== DATA SHOWN

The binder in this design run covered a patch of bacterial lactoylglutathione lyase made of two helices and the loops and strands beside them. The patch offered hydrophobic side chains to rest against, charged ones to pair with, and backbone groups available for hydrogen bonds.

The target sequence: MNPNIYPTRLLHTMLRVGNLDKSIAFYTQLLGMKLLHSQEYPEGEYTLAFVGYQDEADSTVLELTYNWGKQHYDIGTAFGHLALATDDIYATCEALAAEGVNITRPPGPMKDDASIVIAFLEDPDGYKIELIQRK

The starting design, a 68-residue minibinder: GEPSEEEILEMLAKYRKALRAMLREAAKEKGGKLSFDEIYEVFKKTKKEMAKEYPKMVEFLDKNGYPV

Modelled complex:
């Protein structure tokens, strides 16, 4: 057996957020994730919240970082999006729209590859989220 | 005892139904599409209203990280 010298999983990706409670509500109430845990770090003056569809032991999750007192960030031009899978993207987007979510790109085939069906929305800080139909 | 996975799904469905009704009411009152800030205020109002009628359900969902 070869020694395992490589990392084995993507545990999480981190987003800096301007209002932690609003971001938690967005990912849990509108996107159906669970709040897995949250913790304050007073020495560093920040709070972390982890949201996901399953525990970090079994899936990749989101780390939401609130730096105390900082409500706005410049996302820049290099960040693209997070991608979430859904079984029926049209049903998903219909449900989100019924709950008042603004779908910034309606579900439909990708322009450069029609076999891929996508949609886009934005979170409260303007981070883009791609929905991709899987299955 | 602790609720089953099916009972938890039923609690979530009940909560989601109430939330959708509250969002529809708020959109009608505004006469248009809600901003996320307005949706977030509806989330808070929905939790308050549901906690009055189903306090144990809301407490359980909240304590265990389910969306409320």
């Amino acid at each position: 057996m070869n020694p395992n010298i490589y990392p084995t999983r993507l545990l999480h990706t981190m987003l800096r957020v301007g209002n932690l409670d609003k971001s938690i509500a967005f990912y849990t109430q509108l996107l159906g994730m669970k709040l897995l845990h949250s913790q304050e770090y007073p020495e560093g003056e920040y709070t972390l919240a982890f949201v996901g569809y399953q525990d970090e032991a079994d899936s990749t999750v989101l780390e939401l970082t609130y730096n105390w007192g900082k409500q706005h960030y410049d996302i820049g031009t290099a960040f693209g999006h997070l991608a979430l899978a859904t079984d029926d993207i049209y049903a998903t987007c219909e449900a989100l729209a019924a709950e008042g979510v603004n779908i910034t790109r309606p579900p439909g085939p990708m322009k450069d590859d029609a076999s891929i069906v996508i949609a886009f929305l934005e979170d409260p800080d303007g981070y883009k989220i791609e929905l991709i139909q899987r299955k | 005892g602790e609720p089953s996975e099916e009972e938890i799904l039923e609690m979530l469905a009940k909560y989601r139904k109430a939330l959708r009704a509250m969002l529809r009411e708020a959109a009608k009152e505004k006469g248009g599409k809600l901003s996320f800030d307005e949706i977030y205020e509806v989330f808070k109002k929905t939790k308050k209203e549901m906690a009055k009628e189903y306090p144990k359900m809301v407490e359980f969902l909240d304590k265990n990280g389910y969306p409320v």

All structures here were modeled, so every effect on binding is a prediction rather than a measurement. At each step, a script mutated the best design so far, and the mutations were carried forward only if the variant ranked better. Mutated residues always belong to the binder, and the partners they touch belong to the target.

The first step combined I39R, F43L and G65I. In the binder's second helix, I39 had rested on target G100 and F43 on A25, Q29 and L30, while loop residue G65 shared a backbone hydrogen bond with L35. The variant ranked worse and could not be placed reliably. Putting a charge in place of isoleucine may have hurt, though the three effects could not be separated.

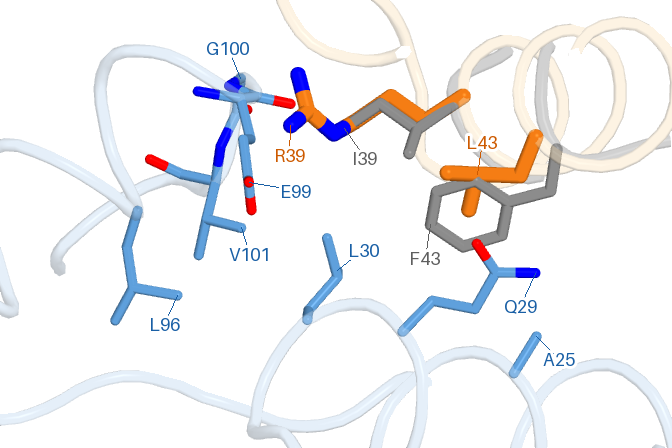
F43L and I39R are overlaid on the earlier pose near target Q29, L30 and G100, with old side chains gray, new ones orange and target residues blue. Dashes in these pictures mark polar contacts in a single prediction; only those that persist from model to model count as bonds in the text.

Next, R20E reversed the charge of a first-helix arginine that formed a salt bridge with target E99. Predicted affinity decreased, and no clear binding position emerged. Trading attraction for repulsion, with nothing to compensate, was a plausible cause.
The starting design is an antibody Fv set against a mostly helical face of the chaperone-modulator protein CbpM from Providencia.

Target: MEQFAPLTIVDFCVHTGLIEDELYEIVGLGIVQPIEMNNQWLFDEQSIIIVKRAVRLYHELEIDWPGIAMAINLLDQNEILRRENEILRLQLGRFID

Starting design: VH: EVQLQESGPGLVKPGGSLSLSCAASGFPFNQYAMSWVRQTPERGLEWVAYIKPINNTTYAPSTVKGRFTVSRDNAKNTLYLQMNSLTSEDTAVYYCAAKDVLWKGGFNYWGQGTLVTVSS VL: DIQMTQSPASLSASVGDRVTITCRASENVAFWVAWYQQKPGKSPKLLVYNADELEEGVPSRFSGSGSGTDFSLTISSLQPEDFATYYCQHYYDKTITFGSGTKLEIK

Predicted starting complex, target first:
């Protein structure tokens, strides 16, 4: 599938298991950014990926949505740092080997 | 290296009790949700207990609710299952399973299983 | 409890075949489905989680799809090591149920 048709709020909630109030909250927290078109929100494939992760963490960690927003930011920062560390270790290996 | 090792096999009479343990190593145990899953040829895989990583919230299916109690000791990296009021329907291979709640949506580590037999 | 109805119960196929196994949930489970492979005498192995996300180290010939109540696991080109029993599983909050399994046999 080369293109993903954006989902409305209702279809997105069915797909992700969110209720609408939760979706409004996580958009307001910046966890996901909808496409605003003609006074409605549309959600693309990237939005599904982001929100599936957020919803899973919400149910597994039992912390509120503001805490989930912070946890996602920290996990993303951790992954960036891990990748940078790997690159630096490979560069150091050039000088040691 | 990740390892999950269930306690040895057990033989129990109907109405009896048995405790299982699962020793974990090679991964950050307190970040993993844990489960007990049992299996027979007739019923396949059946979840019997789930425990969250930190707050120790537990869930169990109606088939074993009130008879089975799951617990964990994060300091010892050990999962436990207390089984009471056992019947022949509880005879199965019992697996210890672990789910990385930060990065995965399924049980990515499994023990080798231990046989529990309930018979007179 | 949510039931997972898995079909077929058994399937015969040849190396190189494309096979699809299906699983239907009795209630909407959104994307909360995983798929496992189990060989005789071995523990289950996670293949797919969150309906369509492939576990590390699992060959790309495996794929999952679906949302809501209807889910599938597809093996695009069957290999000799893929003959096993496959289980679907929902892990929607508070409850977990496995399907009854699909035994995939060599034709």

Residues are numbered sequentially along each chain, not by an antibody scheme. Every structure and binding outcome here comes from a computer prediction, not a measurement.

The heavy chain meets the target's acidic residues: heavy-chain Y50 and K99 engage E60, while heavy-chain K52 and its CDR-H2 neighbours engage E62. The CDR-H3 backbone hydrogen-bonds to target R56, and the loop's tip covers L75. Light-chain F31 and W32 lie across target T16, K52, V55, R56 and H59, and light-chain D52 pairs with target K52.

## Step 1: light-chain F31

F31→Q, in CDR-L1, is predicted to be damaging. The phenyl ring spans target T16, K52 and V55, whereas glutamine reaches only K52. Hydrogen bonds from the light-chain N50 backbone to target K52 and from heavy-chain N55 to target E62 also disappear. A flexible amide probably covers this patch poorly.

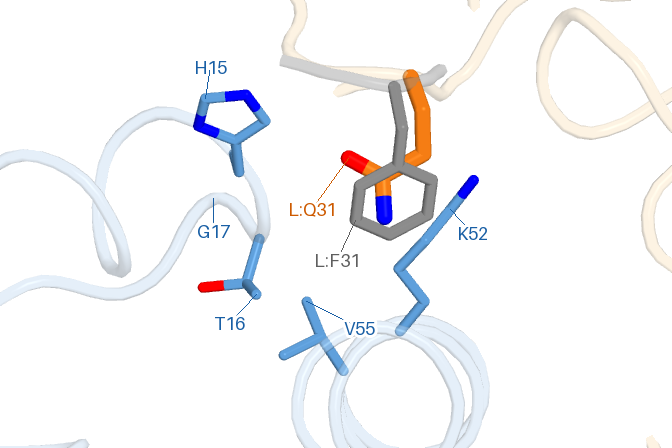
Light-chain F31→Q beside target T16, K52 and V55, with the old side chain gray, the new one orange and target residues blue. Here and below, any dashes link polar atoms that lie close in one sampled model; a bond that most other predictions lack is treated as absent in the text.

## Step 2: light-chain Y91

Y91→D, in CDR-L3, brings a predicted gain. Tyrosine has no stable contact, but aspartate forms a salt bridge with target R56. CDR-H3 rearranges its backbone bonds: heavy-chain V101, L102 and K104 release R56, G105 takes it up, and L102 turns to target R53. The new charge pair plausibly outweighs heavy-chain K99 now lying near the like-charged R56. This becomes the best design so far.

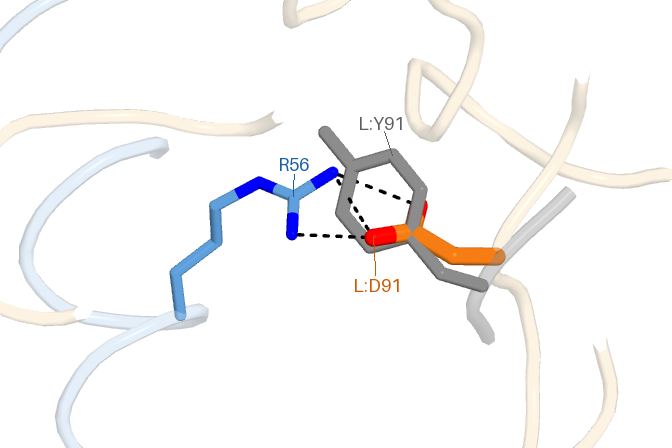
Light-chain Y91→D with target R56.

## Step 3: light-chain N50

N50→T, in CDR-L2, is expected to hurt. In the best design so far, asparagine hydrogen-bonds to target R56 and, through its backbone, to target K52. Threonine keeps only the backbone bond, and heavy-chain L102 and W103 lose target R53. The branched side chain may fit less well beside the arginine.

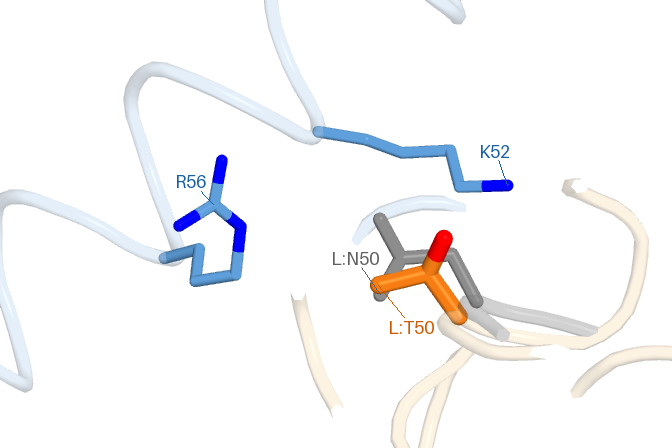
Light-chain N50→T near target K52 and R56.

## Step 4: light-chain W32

====

**WHAT YOU HAVE TO DO:** Return only the line with "## Step 3: light-chain N50" and the lines after it up to the end of the records, exact and free of pictures.

**ANSWER TO THIS PROBLEM:**
## Step 3: light-chain N50

N50→T, in CDR-L2, is expected to hurt. In the best design so far, asparagine hydrogen-bonds to target R56 and, through its backbone, to target K52. Threonine keeps only the backbone bond, and heavy-chain L102 and W103 lose target R53. The branched side chain may fit less well beside the arginine.

Light-chain N50→T near target K52 and R56.

## Step 4: light-chain W32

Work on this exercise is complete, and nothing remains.